The review, authored by researchers from ITMO and the Australian National University, was published in the WoS-indexed journal Opto-Electronic Advances in March 2022, and currently has an impact factor of 8.933. Since its publication, the paper has been cited 22 times, landing it in the top 1% of the most commonly cited papers, according to WoS.
A total of 195 papers were placed in the top 1% in the field of optics. The list was ranked not only according to the number of citations, but also the time period over which they were made, as it can indicate a highly relevant paper.
Moreover, the review article received the Highly Cited Paper Award March 2023 from Opto-Electronic Advances. It is featured among the top 30 most cited and read papers published by the journal.
“In our article, we aimed to showcase the potential of modern technologies. We wanted to present a broad overview of the field of metaphotonics, outline new trends, and pinpoint potential new directions,” says Sergey Krasikov, the paper’s first author and an engineer at ITMO’s Faculty of Physics.
These days, scientists use information technologies for interdisciplinary studies involving different areas of physics, such as metaphotonics, radio physics, and acoustics. For instance, researchers at ITMO’s School of Physics and Engineering use machine learning to design acoustic metamaterials and metasurfaces, which can be used in noise-insulating barriers in urban environments.
Recently, researchers presented a structure that decreases noise by up to 20 dB within the spectral range of 2 to 16.5 kHz, covering 70% of the audible bandwidth. But with the help of AI, they will be able to improve these results even further and provide detailed explanations for the effects observed in their experiments.
“In our work, we rely on optimization algorithms, including machine learning, to find the most efficient designs for our noise-insulating structure with the best performance indicators. We also apply machine learning in more applied tasks: for example, we develop algorithms that will predict solutions to equations based on our data. These methods have the potential to replace computational modeling because they are faster and don’t require as much computing,” adds Mr. Krasikov.
The review also considers other subfields of metaphotonics that would benefit from machine learning, including the design of nanoantennae for solar cells, which might become a major energy source in the future.
Moreover, AI can facilitate the optimization of metasurfaces for highly sensitive bio- and chemical sensors that could serve as real-time diagnostic tools for various maladies. Another way that AI can improve the sensitivity of such systems is by interpreting test results – potentially, AI systems can detect patterns that wouldn’t be observed by a human.

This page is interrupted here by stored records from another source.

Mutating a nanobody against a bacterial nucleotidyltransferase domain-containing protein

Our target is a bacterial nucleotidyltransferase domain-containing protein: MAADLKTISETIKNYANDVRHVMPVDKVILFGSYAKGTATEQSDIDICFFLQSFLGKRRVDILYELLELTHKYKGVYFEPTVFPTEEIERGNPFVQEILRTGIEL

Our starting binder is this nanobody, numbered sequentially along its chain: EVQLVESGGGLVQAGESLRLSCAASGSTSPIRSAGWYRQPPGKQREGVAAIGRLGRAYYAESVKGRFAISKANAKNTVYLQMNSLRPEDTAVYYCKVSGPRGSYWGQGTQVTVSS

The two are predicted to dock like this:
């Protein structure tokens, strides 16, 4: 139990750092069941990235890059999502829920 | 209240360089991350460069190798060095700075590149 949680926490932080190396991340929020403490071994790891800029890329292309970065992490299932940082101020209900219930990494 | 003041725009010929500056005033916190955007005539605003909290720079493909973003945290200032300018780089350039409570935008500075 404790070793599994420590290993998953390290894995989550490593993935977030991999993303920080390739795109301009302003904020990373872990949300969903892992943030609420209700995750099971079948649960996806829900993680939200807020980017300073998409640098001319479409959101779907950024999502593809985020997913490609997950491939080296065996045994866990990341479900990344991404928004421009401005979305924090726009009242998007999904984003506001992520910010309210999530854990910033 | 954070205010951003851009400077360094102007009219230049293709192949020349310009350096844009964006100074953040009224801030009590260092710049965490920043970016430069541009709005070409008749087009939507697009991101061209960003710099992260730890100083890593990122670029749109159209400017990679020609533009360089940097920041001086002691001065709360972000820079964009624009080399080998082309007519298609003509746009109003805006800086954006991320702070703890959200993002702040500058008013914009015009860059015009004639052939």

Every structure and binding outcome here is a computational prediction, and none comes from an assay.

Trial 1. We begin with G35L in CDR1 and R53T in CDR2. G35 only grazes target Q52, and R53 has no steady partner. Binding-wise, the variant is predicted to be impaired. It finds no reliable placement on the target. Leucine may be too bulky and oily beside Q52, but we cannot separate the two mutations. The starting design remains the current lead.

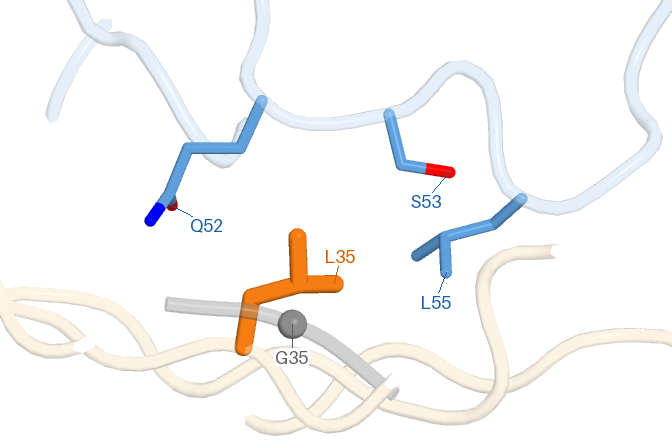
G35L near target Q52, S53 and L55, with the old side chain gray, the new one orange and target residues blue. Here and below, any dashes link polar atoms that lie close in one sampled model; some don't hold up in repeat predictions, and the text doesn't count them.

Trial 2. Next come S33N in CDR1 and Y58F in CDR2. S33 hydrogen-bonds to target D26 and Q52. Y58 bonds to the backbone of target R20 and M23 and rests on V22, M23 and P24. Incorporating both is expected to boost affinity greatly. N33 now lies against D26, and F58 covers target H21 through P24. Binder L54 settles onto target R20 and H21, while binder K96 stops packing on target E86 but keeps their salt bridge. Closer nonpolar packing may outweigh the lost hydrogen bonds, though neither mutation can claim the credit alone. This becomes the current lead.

Web of Science (WoS) is one of the world’s largest bibliometric systems, indexing the leading journals, books, reviews, and other academic literature. According to Clarivate, WoS’ parent company, the system contains information on over 160 million publications in 254 fields. By analyzing this information, it is possible to track the most cited publications and the most influential researchers, who receive special awards for their contributions to science.